Below are the records; output them exactly from the first line through the line with "This is the", stopping there.

[Data for review Boundary: Start]

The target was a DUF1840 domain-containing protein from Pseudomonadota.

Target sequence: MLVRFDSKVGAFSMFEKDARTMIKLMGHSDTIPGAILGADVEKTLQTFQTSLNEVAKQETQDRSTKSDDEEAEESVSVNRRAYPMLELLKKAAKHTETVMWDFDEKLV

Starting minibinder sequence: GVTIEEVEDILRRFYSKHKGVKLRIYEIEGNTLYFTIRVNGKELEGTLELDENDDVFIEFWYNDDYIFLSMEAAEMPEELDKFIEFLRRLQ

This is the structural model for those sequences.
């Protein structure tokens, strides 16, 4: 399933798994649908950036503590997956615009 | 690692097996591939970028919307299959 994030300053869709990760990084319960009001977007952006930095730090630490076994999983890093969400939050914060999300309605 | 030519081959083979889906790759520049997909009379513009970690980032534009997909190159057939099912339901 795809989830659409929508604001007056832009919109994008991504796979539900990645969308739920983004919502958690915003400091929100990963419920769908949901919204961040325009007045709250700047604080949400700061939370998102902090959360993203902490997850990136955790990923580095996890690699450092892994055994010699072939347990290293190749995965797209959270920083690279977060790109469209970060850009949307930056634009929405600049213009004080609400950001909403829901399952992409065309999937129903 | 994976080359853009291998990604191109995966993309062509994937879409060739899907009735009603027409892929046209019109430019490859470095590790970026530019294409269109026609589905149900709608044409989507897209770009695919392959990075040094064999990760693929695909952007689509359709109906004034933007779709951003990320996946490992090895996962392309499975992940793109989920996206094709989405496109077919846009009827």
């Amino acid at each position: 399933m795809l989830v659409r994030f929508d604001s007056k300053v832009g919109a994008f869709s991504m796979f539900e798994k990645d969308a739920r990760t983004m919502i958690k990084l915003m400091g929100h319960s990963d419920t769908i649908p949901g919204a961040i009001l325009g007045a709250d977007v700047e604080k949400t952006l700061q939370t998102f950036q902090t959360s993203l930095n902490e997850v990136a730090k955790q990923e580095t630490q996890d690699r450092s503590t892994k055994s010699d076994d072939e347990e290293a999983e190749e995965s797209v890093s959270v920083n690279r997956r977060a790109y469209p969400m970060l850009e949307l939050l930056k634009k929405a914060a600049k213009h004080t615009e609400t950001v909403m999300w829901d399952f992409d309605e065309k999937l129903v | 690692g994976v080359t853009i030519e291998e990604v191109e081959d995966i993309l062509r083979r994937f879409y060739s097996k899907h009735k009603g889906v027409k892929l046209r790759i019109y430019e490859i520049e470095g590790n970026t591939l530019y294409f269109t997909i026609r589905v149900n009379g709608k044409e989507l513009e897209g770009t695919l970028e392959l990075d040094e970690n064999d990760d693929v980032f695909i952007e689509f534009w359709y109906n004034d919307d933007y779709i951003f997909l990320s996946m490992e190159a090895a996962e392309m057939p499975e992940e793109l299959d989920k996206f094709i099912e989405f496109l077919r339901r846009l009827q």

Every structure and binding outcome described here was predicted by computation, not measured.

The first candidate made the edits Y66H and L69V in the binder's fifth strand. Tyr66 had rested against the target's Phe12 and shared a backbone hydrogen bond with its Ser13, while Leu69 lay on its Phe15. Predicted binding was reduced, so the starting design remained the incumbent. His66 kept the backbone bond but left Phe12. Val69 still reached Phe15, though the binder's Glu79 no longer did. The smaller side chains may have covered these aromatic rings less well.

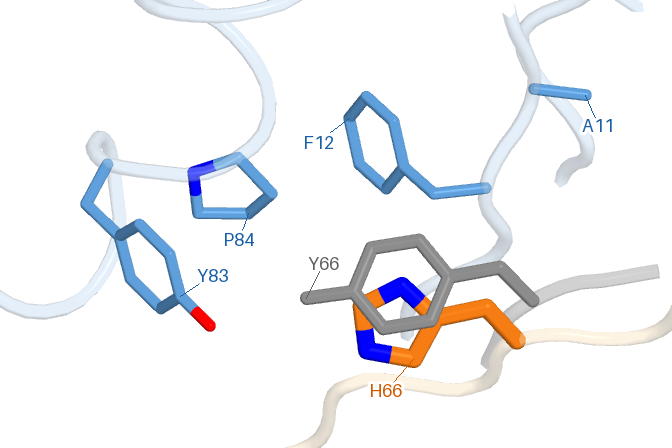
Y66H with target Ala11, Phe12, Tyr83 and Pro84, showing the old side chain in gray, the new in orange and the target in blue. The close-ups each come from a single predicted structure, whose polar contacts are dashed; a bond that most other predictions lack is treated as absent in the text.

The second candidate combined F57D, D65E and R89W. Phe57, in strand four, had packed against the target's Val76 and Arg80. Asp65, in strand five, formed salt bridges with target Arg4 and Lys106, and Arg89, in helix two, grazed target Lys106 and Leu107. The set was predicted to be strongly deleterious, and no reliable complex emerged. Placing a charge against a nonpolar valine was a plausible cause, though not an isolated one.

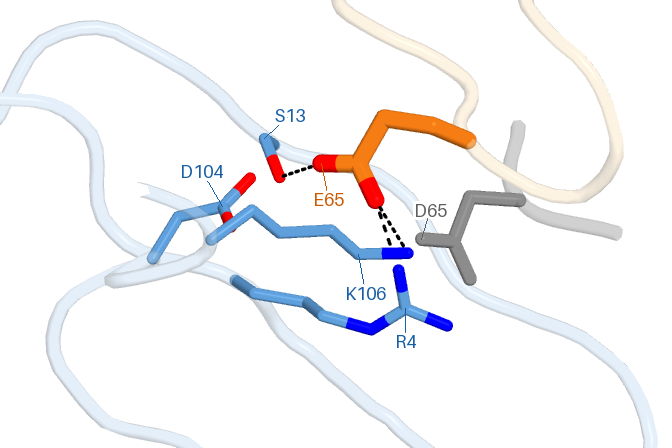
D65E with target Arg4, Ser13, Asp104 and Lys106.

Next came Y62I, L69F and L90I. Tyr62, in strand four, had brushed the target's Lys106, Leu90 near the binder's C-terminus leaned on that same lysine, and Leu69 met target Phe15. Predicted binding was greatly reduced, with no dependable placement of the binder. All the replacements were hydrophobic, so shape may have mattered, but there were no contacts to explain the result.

[Data for review Boundary: End]

[Result of the exercise]
The target was a DUF1840 domain-containing protein from Pseudomonadota.

Target sequence: MLVRFDSKVGAFSMFEKDARTMIKLMGHSDTIPGAILGADVEKTLQTFQTSLNEVAKQETQDRSTKSDDEEAEESVSVNRRAYPMLELLKKAAKHTETVMWDFDEKLV

Starting minibinder sequence: GVTIEEVEDILRRFYSKHKGVKLRIYEIEGNTLYFTIRVNGKELEGTLELDENDDVFIEFWYNDDYIFLSMEAAEMPEELDKFIEFLRRLQ

This is the structural model for those sequences.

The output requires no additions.